This was supposed to be a summer in which President Obama’s political operation could work on fine-tuning its midterm message and making the Democrats’ case to voters. But as congressional races have started to heat up, the White House has consistently found itself distracted and paralyzed by A Series of Unfortunate Events.
Take this week. The administration rolled out a student-loan initiative intended to provide relief to overburdened graduates while, ideally, also motivating some of them to come to the polls in the fall to support Democrats. But White House aides instead found themselves still fending off questions about the Bowe Bergdahl prisoner swap, a hoped-for feel-good moment that went bad in a hurry. Later in the week, a speech on college affordability was overshadowed by bad news from Iraq, as events there swiftly seized the spotlight. Moreover, the two most-talked about people of the week were Eric Cantor and Hillary Clinton, not the president of the United States.
The rocky week came right on the heels of a Veterans Administration scandal caught the White House flat-footed and amid a crisis in Ukraine that shows no sign of abating despite the administration’s best diplomatic efforts. To make matters worse, the steady economic progress that many had anticipated this year has come only in dribs and drabs. And the president’s approval rating remains mired in the low 40s, unlikely to rebound soon.
All of it has made crafting any sort of coherent stay-the-course message a challenge, to put it mildly. Questions remain, too, about whether this White House is more committed to the president’s liberal legacy than to backstopping endangered Democrats. The Environmental Protection Agency’s new power-plant regulations, for example, couldn’t have landed at a worse time for Sen. Mary Landrieu in Louisiana or Senate aspirant Alison Lundergan Grimes in Kentucky — two embattled Democratic candidates in fossil-fuel states. Nor has the administration shown any inclination to approve the Keystone XL pipeline any time soon, a move that would help them and other candidates in similar straits.
The White House isn’t making any apologies for letting events dictate its week-to-week posture. “Look, I think we’d like to be talking about the economic future of the country,” John Podesta, a senior adviser to Obama, said at a recent breakfast with reporters. “But the president has an obligation when there is a problem, as we found in the scheduling at the VA, that you have to tackle it. When there is an opportunity to bring Sergeant Bergdahl home, it’s a tough call. But you have to make it. And that just gets served up to you.”
While Podesta maintained that Obama “has been out there talking about the issues that are important to the American public,” he was also quick to note that the president is “not on the ballot. They are. They are going to have to make the case to their own constituents.”
Obama, Podesta said, “will engage when it is appropriate.”
That assurance may sound all too familiar to Democrats who have been waiting patiently — or not so patiently — for the White House to come up with a better economic story to tell voters. (In some circles, the long-discussed “pivot to jobs” has become sort of a running gag.) “All the research we see says jobs [are] the No. 1 concern of voters,” said Steve Murphy, a Democratic strategist who frequently conducts focus groups nationwide. “From that standpoint, we could use more emphasis on creating good jobs in this country.”

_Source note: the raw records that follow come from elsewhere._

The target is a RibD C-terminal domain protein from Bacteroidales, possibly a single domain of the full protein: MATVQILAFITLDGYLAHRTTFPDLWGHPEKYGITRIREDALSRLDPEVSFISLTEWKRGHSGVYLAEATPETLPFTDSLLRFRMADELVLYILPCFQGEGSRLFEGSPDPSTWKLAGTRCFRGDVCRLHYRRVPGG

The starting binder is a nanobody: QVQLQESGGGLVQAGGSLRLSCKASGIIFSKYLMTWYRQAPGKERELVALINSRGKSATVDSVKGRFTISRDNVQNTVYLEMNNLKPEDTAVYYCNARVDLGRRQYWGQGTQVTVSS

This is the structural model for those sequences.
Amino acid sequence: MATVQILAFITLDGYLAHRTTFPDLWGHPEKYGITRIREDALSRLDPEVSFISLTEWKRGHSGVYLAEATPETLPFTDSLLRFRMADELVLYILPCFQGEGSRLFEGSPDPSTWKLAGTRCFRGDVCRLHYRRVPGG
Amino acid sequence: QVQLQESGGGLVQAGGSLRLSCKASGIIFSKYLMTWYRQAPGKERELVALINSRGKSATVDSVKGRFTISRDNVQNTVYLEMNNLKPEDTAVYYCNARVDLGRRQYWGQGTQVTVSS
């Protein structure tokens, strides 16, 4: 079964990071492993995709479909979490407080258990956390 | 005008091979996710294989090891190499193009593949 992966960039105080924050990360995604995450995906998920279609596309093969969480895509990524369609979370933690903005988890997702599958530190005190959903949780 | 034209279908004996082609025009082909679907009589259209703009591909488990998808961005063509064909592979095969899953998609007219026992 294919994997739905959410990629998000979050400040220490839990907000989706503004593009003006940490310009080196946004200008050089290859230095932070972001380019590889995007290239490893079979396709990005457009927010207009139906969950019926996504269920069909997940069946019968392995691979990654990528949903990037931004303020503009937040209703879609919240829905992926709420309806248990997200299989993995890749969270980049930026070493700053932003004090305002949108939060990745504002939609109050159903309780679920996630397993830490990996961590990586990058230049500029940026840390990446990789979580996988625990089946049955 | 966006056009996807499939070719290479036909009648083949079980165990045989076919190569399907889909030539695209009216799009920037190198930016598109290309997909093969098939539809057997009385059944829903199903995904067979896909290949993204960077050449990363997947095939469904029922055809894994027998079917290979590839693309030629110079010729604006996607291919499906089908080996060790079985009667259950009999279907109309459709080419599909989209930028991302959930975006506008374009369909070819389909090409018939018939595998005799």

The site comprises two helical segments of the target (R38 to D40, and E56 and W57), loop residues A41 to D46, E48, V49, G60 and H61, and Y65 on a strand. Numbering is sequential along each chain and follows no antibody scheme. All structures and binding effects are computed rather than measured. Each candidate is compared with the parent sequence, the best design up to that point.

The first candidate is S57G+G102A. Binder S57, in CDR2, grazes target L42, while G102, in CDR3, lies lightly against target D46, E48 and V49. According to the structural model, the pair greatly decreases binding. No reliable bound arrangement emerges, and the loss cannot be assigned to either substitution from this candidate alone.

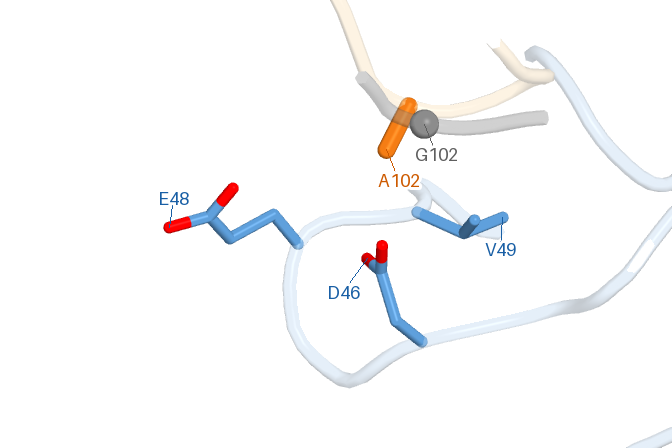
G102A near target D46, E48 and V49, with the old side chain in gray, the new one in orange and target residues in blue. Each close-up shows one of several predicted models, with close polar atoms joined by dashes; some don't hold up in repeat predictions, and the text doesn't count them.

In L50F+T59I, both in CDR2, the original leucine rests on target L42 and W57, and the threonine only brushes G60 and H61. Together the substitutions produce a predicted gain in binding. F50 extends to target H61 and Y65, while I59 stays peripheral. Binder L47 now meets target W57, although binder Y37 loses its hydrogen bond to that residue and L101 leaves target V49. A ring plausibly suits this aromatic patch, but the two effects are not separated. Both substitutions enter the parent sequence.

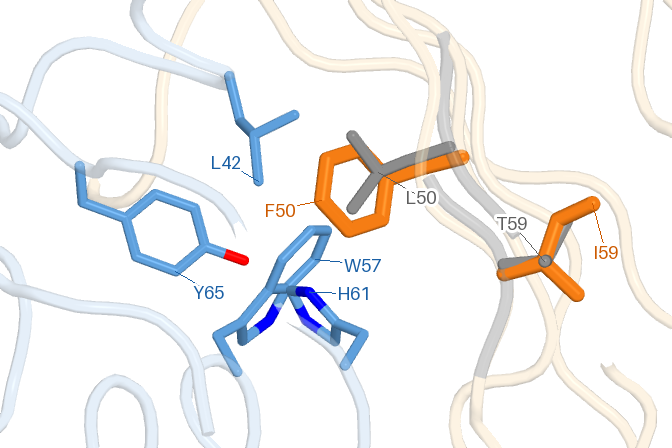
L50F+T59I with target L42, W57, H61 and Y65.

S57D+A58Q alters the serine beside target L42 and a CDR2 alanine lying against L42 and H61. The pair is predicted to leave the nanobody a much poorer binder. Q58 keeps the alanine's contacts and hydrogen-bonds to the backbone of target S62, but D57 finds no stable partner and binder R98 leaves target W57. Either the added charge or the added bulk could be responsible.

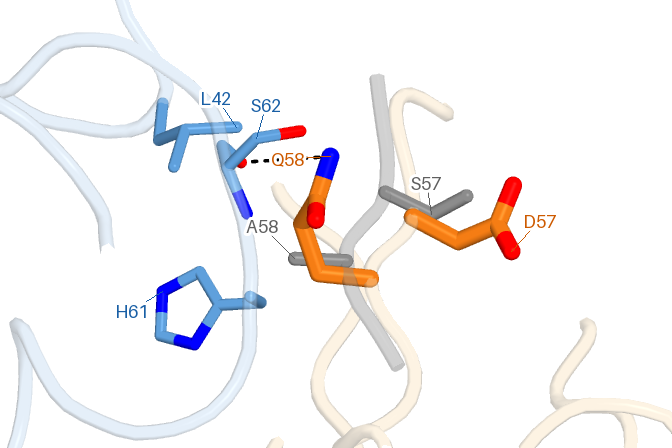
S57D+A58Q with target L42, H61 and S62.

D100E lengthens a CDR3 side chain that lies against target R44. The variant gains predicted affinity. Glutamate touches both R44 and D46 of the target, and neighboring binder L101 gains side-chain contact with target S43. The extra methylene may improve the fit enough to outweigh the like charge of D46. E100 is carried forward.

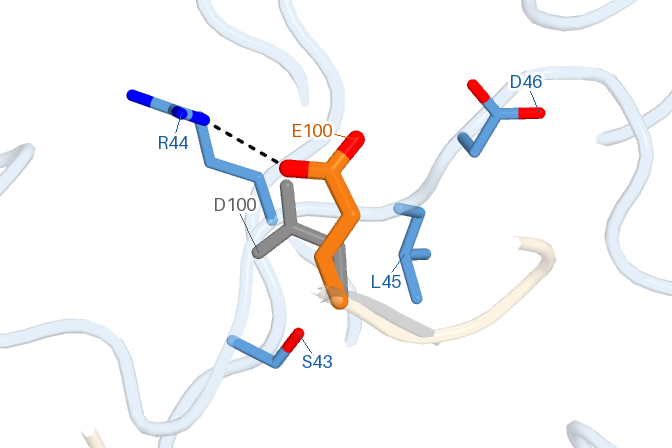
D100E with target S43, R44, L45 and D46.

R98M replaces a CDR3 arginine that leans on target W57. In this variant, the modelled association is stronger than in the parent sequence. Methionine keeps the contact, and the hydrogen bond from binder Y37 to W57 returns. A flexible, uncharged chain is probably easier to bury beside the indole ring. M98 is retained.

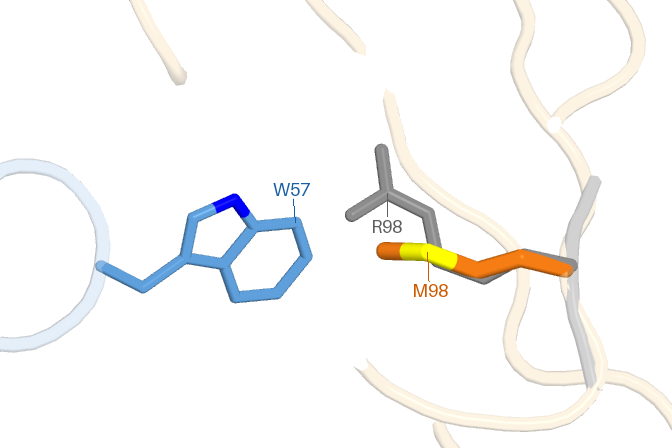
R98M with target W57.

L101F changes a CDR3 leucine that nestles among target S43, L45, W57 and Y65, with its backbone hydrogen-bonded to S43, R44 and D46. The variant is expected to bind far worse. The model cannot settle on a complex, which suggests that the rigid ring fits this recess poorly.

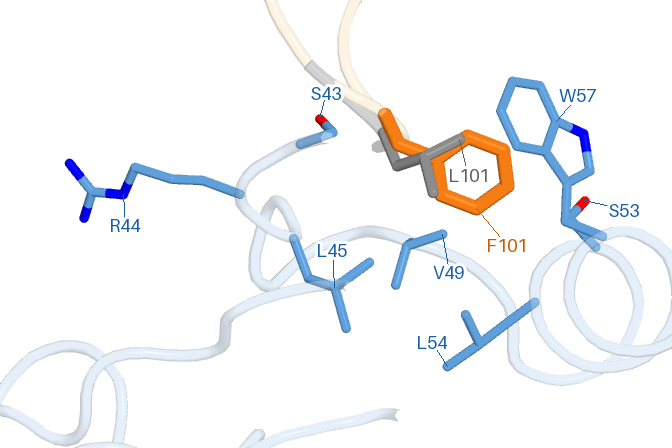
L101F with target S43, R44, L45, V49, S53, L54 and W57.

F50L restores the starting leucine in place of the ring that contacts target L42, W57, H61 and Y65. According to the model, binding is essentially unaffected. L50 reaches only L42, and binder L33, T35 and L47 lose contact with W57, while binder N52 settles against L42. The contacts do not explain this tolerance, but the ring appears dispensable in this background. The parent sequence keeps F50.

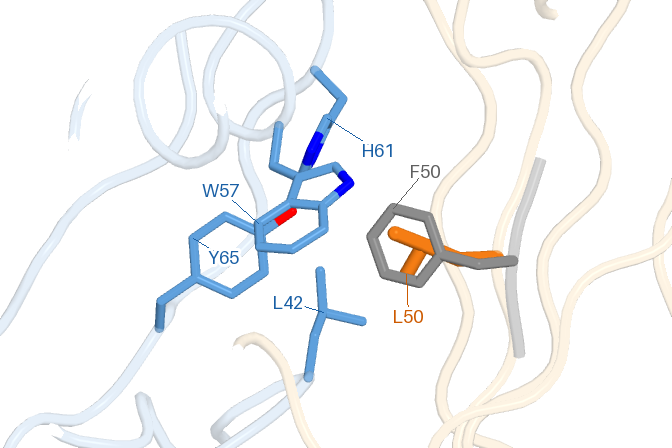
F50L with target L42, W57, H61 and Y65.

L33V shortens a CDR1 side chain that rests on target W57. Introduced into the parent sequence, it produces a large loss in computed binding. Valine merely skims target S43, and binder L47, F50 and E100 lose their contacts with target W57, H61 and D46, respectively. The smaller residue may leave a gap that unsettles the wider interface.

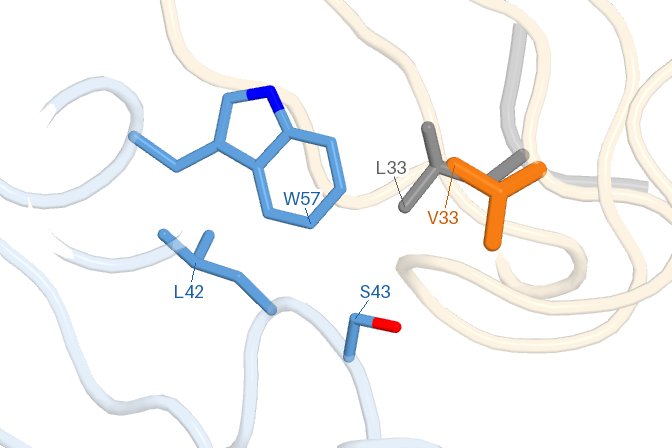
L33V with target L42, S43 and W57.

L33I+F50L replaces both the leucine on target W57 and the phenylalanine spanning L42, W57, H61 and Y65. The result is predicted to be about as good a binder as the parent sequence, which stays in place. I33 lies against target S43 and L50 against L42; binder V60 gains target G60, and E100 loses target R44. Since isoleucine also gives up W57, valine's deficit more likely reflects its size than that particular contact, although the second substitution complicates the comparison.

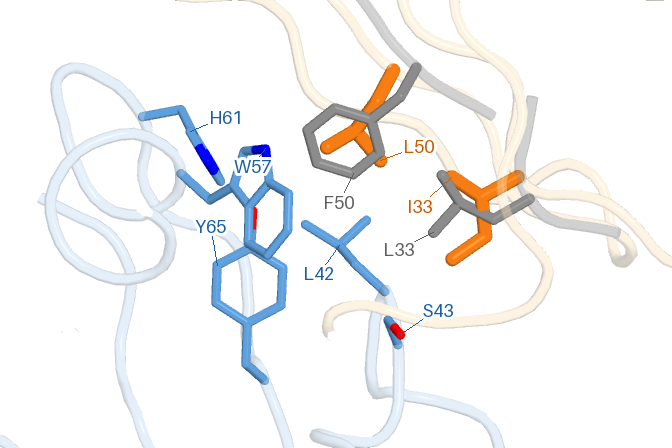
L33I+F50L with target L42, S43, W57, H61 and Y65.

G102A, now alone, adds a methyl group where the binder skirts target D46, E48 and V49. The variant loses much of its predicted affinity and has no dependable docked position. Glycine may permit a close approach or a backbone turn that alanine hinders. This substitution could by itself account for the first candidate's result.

Murphy contends that the president can’t simply write off working with Congress on a jobs program, that he has to show the nation he’s still pushing an ambitious economic agenda. “We need him to engage Republicans aggressively on their intransigence,” he said. “The president needs to keep fighting and trying.”
Adam Green, cofounder of the Progressive Change Campaign Committee, says the White House can do more to define the economic issues at stake. “We lose if the waters are murky. The tie goes to the Republicans,” Green said. “If you ask the average voter what the 2014 election is about, I’m not sure anybody would know.”
Green was happy to see Obama embrace the student-loan refinancing proposal put forth by Sen. Elizabeth Warren of Massachusetts, but, he added, “It can’t just be a one-day story. It has to be a sustained narrative.”
White House aides insist that the president has been advancing an agenda aimed squarely at middle-class voters all year, with student-loan relief as one component, along with a minimum-wage hike, equal pay, and increased infrastructure spending. And Matt Bennett, an analyst with the centrist think tank Third Way, gives Obama credit for moving his political message away from a distinct focus on income inequality and toward economic growth. “The constant emphasis [on inequality] left middle-class voters thinking that’s for somebody else,” he said.
But even if the president sharpens his economic message, will swing voters pay attention? John Geer, an expert on public opinion at Vanderbilt University, believes that voters who tuned Obama out after the troubled Affordable Care Act rollout still aren’t listening. “He’s got a hard time penetrating the public consciousness,” Geer said.
And agenda items like the president’s action this week on student loans aren’t going to make the difference. “It’s small ball,” he said. “It’s not going to move the needle in any way. It’s not going to change the underlying dynamic.”
Given that polls consistently show Republicans with an edge in the midterms, Democrats need to find a way to shift that dynamic, but they’re still wondering if Obama can play a leading role. Absent that, it’s the same old song: Sit and wait, and hope for the economy to show that it has turned the corner for good. That, more than anything, would really give the president something to talk about.